Data for analysis -
○ ○ ○ ○ ○

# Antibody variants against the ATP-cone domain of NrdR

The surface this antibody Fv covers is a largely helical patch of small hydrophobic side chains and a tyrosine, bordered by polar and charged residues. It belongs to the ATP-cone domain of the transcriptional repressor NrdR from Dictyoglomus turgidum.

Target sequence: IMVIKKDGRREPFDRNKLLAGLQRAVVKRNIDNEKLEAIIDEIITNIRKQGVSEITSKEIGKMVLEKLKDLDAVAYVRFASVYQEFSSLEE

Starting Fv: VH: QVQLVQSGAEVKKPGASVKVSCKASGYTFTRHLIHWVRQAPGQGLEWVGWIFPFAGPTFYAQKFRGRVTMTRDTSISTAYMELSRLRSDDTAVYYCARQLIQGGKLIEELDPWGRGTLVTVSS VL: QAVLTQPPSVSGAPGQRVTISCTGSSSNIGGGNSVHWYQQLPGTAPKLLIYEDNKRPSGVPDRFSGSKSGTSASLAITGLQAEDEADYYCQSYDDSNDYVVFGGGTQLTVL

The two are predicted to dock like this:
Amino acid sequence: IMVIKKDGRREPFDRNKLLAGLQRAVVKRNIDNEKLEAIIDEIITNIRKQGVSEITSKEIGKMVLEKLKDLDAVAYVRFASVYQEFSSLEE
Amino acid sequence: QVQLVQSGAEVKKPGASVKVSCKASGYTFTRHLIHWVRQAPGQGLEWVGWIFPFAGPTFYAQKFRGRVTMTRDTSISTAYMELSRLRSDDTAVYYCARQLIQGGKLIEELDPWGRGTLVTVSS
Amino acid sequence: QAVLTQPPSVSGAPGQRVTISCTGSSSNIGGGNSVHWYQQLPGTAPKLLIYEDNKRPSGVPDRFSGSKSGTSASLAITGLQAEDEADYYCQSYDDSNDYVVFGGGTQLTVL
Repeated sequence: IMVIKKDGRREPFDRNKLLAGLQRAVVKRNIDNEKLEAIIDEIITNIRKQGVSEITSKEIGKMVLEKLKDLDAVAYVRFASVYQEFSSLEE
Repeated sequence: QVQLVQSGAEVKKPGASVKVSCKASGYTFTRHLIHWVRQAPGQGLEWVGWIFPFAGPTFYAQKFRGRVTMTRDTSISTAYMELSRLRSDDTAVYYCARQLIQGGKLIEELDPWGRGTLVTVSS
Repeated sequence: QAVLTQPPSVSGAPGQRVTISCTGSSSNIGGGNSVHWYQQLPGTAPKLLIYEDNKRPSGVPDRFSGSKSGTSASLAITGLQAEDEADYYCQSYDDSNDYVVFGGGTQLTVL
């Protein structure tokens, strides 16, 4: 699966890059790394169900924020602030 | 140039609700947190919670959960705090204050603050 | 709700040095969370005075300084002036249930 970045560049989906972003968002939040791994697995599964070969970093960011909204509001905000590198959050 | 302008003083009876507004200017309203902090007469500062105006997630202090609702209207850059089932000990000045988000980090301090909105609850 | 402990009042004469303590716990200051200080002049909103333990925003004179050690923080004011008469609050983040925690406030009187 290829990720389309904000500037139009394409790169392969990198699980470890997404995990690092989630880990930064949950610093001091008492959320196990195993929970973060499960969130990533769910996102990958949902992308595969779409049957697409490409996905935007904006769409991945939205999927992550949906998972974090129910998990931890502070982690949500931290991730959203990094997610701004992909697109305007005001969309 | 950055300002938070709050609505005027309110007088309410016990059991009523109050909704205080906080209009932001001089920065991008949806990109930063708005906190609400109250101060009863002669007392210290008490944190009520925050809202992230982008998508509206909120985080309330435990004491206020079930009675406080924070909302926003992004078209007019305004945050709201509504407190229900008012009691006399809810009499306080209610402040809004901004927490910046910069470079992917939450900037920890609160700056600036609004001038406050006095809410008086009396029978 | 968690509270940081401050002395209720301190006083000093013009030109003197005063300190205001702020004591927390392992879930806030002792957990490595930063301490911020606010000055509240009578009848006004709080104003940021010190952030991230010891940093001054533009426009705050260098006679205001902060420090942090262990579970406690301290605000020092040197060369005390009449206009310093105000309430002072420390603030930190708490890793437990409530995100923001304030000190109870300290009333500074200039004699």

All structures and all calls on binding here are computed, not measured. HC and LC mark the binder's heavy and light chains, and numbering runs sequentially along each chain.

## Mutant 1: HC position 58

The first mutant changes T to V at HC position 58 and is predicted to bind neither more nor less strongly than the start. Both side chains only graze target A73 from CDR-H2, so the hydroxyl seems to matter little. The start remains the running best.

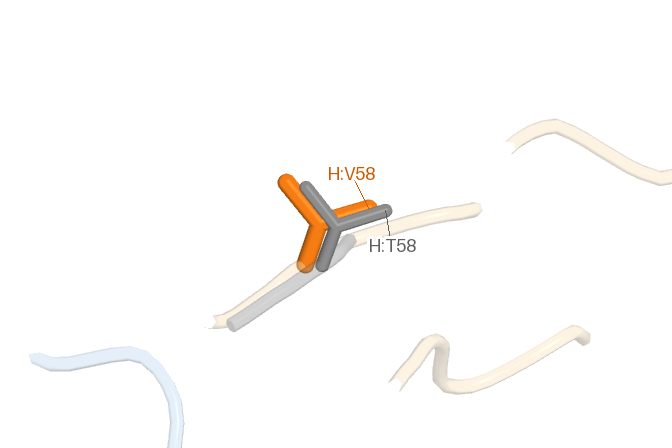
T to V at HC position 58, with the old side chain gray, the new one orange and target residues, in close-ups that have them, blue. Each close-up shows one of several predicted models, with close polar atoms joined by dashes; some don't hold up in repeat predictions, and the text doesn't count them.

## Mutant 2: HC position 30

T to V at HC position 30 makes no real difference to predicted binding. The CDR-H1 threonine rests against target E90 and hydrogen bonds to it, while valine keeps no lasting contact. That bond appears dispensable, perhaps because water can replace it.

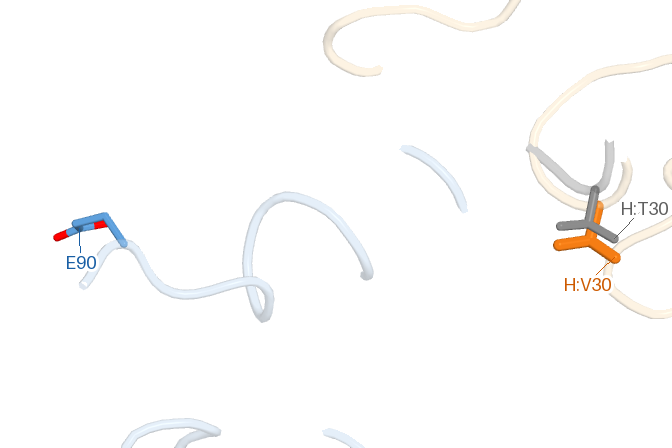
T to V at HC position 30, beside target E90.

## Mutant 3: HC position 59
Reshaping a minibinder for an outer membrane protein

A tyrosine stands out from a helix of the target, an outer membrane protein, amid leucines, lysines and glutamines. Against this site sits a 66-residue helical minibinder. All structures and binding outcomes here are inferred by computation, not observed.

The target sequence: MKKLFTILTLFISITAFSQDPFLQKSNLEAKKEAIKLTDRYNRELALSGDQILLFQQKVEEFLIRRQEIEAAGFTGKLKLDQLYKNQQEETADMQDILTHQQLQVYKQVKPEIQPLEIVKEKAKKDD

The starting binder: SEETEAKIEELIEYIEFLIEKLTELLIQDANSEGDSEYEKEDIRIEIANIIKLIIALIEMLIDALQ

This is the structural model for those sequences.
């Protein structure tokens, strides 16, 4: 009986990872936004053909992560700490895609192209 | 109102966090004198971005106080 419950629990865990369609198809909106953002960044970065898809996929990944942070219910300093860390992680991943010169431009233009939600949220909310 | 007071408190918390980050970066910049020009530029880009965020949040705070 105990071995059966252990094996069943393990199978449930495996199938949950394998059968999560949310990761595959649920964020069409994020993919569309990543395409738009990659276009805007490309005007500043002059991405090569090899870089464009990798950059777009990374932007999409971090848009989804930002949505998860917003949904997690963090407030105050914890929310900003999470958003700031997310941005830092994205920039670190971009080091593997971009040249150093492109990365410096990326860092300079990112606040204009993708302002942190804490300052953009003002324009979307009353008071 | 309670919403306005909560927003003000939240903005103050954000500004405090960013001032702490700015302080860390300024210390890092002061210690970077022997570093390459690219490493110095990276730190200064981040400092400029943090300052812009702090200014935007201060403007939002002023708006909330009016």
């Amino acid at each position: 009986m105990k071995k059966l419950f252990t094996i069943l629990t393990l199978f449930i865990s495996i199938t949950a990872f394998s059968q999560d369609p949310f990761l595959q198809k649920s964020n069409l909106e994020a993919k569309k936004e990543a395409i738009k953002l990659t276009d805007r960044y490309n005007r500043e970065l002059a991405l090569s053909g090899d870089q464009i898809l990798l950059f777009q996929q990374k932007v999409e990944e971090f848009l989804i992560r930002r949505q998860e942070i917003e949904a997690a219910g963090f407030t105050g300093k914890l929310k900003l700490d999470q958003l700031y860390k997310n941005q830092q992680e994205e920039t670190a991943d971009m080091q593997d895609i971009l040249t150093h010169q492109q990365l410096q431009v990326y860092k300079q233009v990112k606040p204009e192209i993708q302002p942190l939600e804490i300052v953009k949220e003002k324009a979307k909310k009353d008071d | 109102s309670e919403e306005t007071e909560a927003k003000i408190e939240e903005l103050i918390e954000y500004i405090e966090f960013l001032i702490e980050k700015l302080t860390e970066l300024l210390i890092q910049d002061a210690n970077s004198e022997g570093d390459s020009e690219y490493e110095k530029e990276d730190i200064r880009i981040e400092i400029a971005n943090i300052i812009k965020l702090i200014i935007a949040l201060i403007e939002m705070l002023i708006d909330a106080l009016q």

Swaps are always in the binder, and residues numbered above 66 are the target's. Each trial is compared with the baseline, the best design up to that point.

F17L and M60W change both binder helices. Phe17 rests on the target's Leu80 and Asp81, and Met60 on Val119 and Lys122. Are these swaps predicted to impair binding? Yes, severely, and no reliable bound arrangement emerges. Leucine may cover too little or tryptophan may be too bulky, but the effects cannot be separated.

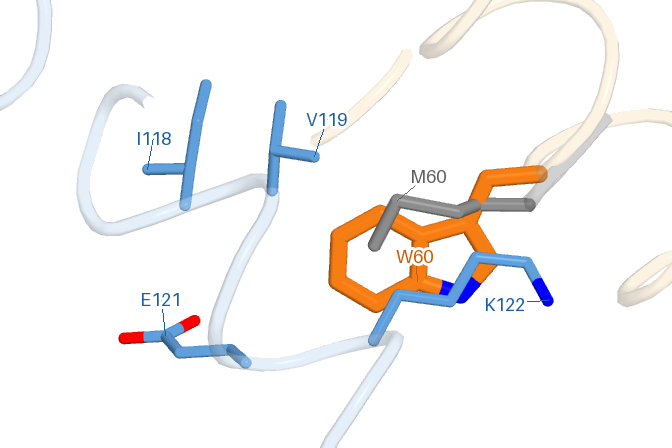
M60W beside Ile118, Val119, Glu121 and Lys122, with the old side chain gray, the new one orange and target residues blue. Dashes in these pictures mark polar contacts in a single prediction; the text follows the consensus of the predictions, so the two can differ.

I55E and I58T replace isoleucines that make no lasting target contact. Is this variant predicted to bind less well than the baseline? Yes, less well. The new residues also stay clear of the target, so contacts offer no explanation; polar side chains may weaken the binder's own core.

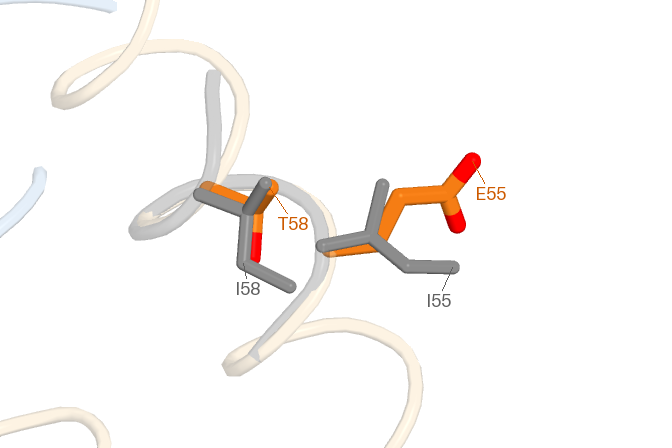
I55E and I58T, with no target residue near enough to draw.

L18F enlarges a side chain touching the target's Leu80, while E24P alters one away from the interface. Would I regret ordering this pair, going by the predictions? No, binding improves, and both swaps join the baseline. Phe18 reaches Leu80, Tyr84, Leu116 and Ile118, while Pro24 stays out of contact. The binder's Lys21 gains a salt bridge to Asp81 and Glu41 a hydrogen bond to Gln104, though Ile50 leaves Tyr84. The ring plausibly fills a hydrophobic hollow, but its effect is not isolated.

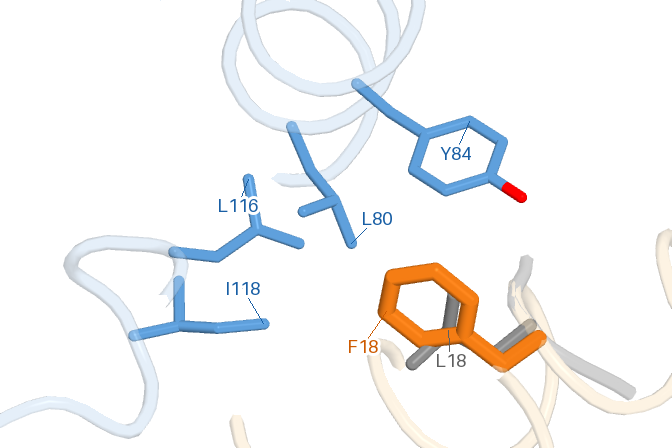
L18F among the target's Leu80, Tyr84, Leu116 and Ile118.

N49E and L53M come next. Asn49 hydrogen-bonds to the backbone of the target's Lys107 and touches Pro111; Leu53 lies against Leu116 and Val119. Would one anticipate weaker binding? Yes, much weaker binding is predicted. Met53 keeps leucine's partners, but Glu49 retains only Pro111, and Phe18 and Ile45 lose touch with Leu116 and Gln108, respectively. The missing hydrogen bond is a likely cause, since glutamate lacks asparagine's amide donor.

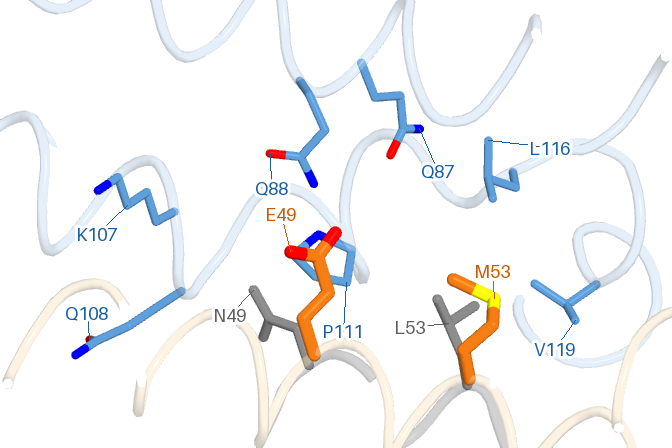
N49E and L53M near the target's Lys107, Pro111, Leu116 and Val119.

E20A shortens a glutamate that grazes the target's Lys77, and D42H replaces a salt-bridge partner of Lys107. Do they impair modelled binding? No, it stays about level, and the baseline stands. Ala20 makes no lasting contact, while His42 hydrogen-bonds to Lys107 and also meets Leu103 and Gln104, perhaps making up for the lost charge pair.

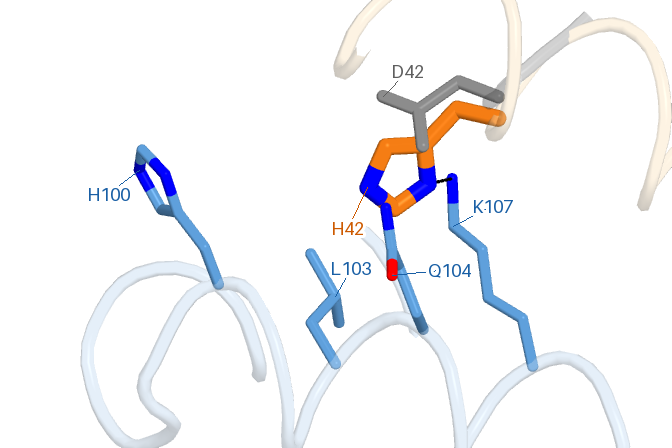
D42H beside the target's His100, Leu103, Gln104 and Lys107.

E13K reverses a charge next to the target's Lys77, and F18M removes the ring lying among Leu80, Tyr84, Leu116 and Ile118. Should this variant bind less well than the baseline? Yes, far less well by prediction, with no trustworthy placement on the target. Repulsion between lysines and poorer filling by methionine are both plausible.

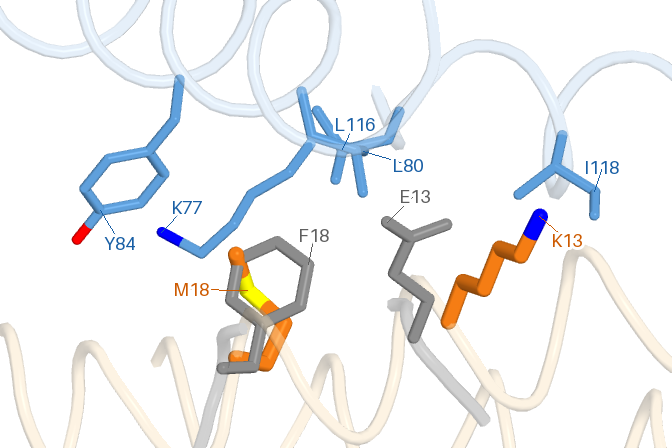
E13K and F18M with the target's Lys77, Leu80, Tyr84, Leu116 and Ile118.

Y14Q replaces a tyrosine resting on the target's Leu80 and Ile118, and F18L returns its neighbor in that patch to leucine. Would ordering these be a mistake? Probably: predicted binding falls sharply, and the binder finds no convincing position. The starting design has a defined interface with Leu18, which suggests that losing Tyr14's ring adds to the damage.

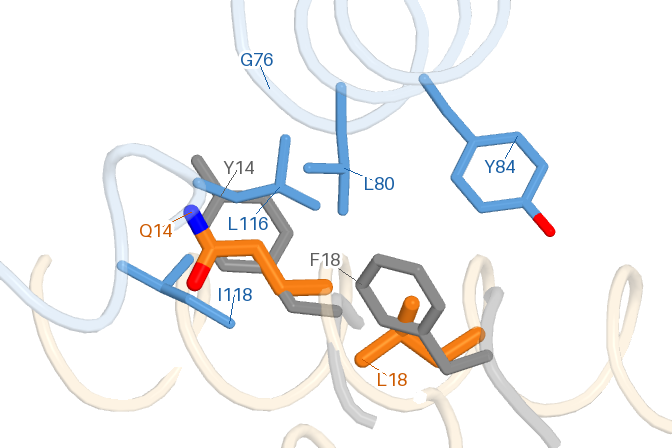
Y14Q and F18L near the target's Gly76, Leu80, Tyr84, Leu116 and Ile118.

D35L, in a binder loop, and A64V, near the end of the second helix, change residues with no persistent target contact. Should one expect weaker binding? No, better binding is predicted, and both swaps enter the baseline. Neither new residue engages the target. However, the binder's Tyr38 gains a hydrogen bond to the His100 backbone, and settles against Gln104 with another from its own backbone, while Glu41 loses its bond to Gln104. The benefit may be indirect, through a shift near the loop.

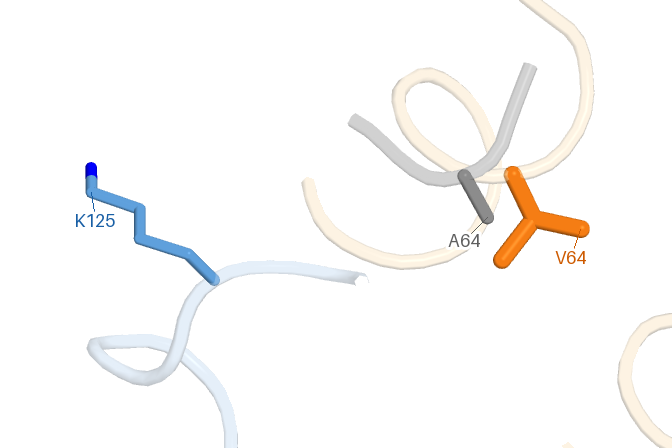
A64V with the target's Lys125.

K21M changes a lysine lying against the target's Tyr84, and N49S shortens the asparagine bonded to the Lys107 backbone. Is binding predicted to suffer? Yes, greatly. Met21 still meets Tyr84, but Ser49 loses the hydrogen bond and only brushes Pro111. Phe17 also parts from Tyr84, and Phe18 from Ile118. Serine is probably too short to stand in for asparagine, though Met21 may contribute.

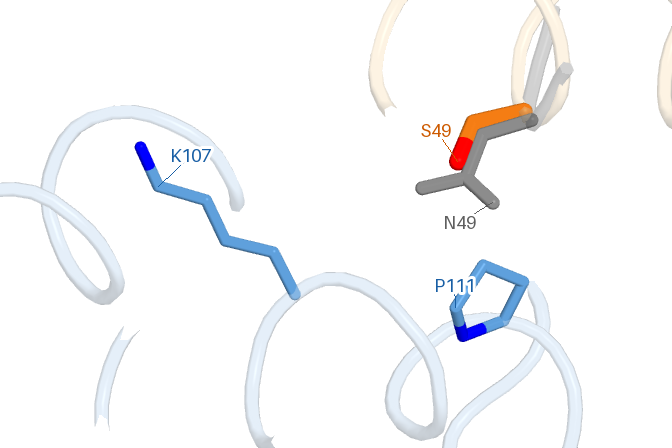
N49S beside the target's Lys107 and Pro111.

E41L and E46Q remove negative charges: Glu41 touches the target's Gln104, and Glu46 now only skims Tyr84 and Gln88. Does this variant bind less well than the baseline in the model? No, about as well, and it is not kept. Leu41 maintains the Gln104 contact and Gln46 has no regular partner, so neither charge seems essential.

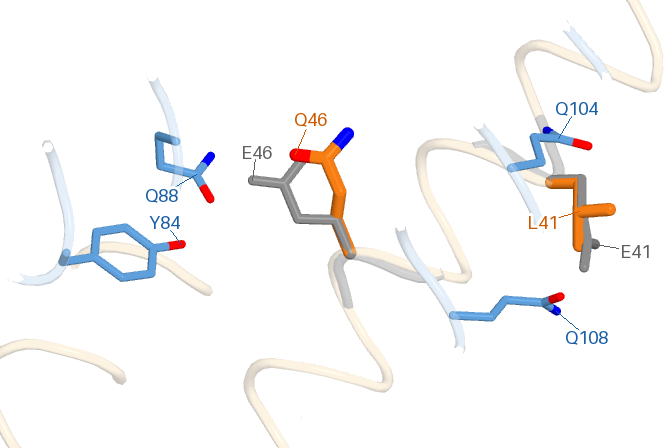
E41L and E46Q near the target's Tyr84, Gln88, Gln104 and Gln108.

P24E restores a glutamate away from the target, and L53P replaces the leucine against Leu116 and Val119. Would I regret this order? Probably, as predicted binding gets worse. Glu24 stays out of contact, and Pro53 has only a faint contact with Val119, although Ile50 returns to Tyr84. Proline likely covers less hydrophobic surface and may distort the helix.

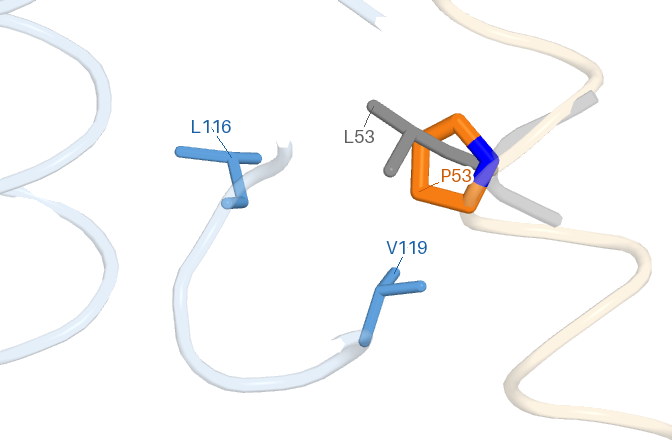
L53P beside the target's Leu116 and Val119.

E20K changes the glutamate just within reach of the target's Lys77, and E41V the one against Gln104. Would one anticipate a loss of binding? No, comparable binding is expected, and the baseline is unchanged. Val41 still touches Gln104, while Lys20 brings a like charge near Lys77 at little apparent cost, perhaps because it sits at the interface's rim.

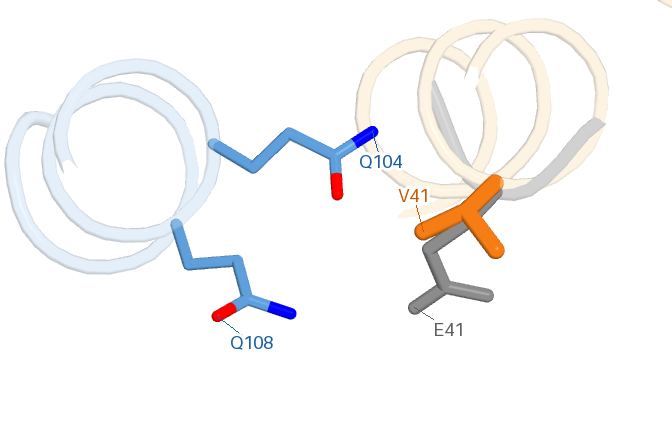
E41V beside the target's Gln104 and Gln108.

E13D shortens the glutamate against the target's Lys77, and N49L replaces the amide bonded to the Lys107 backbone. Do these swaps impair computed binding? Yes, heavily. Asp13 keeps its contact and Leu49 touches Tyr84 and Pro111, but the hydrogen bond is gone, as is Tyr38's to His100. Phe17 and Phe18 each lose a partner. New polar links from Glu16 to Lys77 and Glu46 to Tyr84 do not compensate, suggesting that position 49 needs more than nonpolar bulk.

○ ○ ○ ○ ○

The problem -
Only the lines holding the word "ordering" belong in the answer; copy them from the listing above.

Response -
L18F enlarges a side chain touching the target's Leu80, while E24P alters one away from the interface. Would I regret ordering this pair, going by the predictions? No, binding improves, and both swaps join the baseline. Phe18 reaches Leu80, Tyr84, Leu116 and Ile118, while Pro24 stays out of contact. The binder's Lys21 gains a salt bridge to Asp81 and Glu41 a hydrogen bond to Gln104, though Ile50 leaves Tyr84. The ring plausibly fills a hydrophobic hollow, but its effect is not isolated.
Y14Q replaces a tyrosine resting on the target's Leu80 and Ile118, and F18L returns its neighbor in that patch to leucine. Would ordering these be a mistake? Probably: predicted binding falls sharply, and the binder finds no convincing position. The starting design has a defined interface with Leu18, which suggests that losing Tyr14's ring adds to the damage.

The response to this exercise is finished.